To understand this, you first need to know what your “bank account” is in the books of your bank. The bank owes you the money that you deposit with them. From the point of view of the bank, bank accounts are liabilities and usually have a credit balance, assuming you have money in it. If the bank credits a liability account, that account increases in balance. So the bank owes you more. So cool to think your bank credits sometimes something, too. Assuming that was not a deposit from you? Maybe some interest earned? Better look! Not just those awful debits from account maintenance fee and service charges.
Receiving a credit for a purchase you made
What does that mean? If you buy something, the company you bought something from will record a receivable from you. Here is the entry
Dr. Accounts Receivable
To record sales
Info: It is usual to record a receivable first even if you pay cash. This is done so that the sale transaction goes through the receivable account first. The receivable account usually contains a subsidiary ledger behind it that identifies you as the customer. More on subsidiary ledgers in the future. In any case, the cash payment transaction will just be done right after the receivable has been recorded. Like so:
Cr. Accounts Receivable
To record customer payment
Note that the Accounts Receivable was initially debited to increase it. So it must be an asset account. If your account with the company you bought something from subsequently credits it with something that seems to be a good thing, too. It will decrease your account with them. Credits are, thus, price correction to your advantage, such as discounts. They reduce the receivable the company recorded in their books from you.
Hint: always try to understand what your account is with the other company to understand what a debit or a credit charge may mean to you.
What should you book?
By the way, from your vantage point, you would record a Liability
Dr. Bought a cool thing
Cr. Accounts Payable
To record a purchase
Dr. Account Payable
To record payment of the cool thing
From the account’s description, we presume that the account “Bought a cool thing” is an expense account or an inventory?
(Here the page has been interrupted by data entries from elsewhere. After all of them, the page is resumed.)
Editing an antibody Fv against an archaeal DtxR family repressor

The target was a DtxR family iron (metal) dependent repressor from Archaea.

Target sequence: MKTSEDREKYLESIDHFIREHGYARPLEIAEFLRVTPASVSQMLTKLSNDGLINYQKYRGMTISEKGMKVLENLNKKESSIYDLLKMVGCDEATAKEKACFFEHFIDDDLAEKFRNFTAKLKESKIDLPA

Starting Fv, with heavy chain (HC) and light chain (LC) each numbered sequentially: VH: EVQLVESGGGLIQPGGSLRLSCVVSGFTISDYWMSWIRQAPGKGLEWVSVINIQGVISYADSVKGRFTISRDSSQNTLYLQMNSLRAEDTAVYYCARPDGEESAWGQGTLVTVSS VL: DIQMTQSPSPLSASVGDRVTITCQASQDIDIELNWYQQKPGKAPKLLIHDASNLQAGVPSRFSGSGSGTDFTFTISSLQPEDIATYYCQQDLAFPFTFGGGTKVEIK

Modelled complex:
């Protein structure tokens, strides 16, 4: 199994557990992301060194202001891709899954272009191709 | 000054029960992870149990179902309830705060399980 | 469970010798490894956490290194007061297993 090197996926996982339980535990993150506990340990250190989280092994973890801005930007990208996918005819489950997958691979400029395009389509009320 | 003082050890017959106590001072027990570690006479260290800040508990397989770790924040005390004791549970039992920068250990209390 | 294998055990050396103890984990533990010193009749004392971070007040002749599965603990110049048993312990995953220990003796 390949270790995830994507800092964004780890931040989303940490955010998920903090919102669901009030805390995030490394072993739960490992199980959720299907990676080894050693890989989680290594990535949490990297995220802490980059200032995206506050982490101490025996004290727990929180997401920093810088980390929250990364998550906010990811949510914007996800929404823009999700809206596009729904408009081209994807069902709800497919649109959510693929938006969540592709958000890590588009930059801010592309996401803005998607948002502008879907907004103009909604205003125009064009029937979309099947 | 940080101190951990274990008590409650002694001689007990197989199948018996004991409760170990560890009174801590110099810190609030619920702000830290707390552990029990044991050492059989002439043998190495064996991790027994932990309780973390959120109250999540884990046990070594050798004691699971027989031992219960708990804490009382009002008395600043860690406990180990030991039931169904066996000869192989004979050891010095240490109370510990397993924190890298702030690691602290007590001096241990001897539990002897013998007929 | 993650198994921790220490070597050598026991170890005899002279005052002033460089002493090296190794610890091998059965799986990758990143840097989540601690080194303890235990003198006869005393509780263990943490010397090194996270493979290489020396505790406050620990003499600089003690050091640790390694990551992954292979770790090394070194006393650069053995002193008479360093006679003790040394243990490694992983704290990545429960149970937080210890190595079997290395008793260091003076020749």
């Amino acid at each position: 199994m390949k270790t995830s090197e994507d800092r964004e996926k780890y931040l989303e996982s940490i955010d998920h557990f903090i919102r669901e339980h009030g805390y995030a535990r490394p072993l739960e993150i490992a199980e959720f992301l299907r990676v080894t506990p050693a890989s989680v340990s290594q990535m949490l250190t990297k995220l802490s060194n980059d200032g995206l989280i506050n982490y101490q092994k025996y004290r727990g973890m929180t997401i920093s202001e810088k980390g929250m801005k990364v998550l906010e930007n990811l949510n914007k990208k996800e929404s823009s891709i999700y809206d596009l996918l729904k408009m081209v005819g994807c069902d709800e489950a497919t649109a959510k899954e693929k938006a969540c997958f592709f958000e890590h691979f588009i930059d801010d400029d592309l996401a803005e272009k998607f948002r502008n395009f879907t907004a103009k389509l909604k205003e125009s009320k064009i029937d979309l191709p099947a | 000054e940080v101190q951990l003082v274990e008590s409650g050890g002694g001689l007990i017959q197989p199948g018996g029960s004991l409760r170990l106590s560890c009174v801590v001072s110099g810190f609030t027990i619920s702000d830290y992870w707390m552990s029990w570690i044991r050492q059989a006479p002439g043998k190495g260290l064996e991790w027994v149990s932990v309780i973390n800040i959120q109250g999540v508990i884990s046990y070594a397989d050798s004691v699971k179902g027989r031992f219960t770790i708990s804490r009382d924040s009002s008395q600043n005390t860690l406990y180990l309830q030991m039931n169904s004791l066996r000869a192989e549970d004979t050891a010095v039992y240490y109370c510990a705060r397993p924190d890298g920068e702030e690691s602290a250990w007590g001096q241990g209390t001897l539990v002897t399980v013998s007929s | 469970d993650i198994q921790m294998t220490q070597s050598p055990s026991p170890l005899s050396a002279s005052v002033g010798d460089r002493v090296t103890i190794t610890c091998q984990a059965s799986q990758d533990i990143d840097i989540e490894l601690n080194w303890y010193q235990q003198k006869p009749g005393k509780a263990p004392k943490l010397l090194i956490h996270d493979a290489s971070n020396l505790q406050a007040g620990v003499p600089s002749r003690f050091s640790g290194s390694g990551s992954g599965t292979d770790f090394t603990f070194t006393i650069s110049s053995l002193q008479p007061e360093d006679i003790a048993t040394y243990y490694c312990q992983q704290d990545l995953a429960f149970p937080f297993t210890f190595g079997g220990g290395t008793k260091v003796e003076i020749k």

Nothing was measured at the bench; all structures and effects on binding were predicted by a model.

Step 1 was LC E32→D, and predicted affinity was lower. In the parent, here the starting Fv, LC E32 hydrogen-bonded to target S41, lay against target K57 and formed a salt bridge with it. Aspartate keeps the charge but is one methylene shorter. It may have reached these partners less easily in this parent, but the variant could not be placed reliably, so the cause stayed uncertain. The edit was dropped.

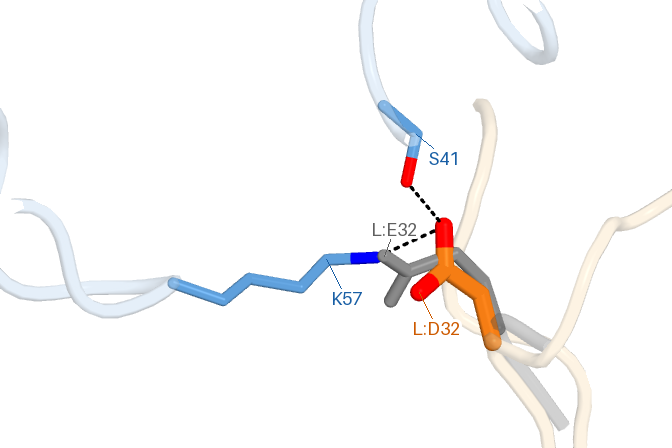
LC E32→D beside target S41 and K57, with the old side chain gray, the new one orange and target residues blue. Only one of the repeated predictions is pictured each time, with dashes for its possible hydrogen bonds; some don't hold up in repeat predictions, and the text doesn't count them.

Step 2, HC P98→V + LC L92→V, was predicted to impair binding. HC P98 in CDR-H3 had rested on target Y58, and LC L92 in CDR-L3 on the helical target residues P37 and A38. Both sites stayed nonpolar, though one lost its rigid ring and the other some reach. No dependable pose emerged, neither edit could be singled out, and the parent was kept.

Here are the important concepts and keywords you have learned on debits and credits: double entry accounting system, account details through t-accounts, assets and expenses are naturally debit accounts, liabilities, equity and income accounts are naturally credit accounts, debits always equal credits within a journal entry and within all accounts. Now you are set to understanding those invoices and credit notes and debit notes you keep getting from your utility companies. You are also set to understand the Financial Statement of a large conglomerate a lot more. Ah jaahh. Debits and Credits! The foundation of all in finance.